RECORDS FOR PROCESSING:
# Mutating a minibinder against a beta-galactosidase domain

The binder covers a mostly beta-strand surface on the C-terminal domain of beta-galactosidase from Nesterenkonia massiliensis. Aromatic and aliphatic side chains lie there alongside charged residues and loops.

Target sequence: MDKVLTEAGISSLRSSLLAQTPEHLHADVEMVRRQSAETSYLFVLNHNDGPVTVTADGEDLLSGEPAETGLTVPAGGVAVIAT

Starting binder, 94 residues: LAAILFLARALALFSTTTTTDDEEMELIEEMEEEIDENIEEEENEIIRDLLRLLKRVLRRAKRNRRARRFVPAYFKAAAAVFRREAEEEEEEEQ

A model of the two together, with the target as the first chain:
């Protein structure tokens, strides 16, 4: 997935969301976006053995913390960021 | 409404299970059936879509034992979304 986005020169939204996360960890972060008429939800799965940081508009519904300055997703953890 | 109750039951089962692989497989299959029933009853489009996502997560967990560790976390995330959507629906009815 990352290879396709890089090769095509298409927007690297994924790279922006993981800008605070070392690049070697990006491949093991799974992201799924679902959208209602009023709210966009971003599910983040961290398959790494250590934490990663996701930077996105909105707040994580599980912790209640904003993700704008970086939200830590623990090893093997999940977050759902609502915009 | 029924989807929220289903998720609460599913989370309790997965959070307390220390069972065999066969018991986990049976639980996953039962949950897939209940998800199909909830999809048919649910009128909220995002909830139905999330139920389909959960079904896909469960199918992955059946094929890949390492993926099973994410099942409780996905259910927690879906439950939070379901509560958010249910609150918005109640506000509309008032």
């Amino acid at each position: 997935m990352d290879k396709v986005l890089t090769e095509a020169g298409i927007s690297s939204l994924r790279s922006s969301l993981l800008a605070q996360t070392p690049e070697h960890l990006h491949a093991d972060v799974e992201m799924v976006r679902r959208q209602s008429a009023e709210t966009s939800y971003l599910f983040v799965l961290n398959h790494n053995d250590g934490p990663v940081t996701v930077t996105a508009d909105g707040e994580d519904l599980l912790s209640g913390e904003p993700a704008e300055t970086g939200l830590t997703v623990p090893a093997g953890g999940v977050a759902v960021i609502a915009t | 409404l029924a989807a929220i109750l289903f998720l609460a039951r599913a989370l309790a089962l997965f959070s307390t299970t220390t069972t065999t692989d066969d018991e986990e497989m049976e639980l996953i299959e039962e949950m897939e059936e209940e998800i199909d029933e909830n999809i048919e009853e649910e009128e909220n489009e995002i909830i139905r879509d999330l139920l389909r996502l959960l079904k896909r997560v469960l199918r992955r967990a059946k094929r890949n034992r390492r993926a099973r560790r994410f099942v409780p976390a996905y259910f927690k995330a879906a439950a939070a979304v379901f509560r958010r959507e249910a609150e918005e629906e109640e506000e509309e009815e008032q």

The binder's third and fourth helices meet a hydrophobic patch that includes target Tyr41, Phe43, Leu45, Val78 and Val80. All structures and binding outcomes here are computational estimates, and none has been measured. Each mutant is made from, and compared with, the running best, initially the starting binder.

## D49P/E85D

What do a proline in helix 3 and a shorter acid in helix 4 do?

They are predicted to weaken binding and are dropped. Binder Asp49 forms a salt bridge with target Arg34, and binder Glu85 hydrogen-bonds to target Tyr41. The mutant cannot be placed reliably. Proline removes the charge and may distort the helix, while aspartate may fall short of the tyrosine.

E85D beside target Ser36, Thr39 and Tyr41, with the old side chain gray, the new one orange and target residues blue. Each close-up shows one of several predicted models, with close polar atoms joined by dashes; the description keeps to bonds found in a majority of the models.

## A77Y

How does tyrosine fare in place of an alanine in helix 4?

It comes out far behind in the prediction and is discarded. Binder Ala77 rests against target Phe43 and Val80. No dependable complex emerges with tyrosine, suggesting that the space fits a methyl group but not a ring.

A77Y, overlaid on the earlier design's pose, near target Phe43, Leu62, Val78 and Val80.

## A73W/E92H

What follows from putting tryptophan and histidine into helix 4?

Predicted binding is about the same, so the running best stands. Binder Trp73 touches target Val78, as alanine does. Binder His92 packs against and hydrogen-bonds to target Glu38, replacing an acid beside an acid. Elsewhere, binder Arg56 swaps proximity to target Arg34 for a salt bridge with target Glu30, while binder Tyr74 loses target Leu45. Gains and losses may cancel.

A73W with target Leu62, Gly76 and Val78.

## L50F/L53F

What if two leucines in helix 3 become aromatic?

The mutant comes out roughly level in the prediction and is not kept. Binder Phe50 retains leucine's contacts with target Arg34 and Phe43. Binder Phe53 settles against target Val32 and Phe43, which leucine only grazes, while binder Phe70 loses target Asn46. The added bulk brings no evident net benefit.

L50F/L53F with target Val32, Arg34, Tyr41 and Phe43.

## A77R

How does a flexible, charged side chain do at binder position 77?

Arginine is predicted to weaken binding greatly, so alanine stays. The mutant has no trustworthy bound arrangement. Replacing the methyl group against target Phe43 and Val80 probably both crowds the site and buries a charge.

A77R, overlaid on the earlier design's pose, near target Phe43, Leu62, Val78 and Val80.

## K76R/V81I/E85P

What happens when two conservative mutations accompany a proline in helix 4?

WORK TASK: Your answer should consist of each line of the data above in which the word "running" occurs.

ANSWER TO THE PROBLEM:
The binder's third and fourth helices meet a hydrophobic patch that includes target Tyr41, Phe43, Leu45, Val78 and Val80. All structures and binding outcomes here are computational estimates, and none has been measured. Each mutant is made from, and compared with, the running best, initially the starting binder.
Predicted binding is about the same, so the running best stands. Binder Trp73 touches target Val78, as alanine does. Binder His92 packs against and hydrogen-bonds to target Glu38, replacing an acid beside an acid. Elsewhere, binder Arg56 swaps proximity to target Arg34 for a salt bridge with target Glu30, while binder Tyr74 loses target Leu45. Gains and losses may cancel.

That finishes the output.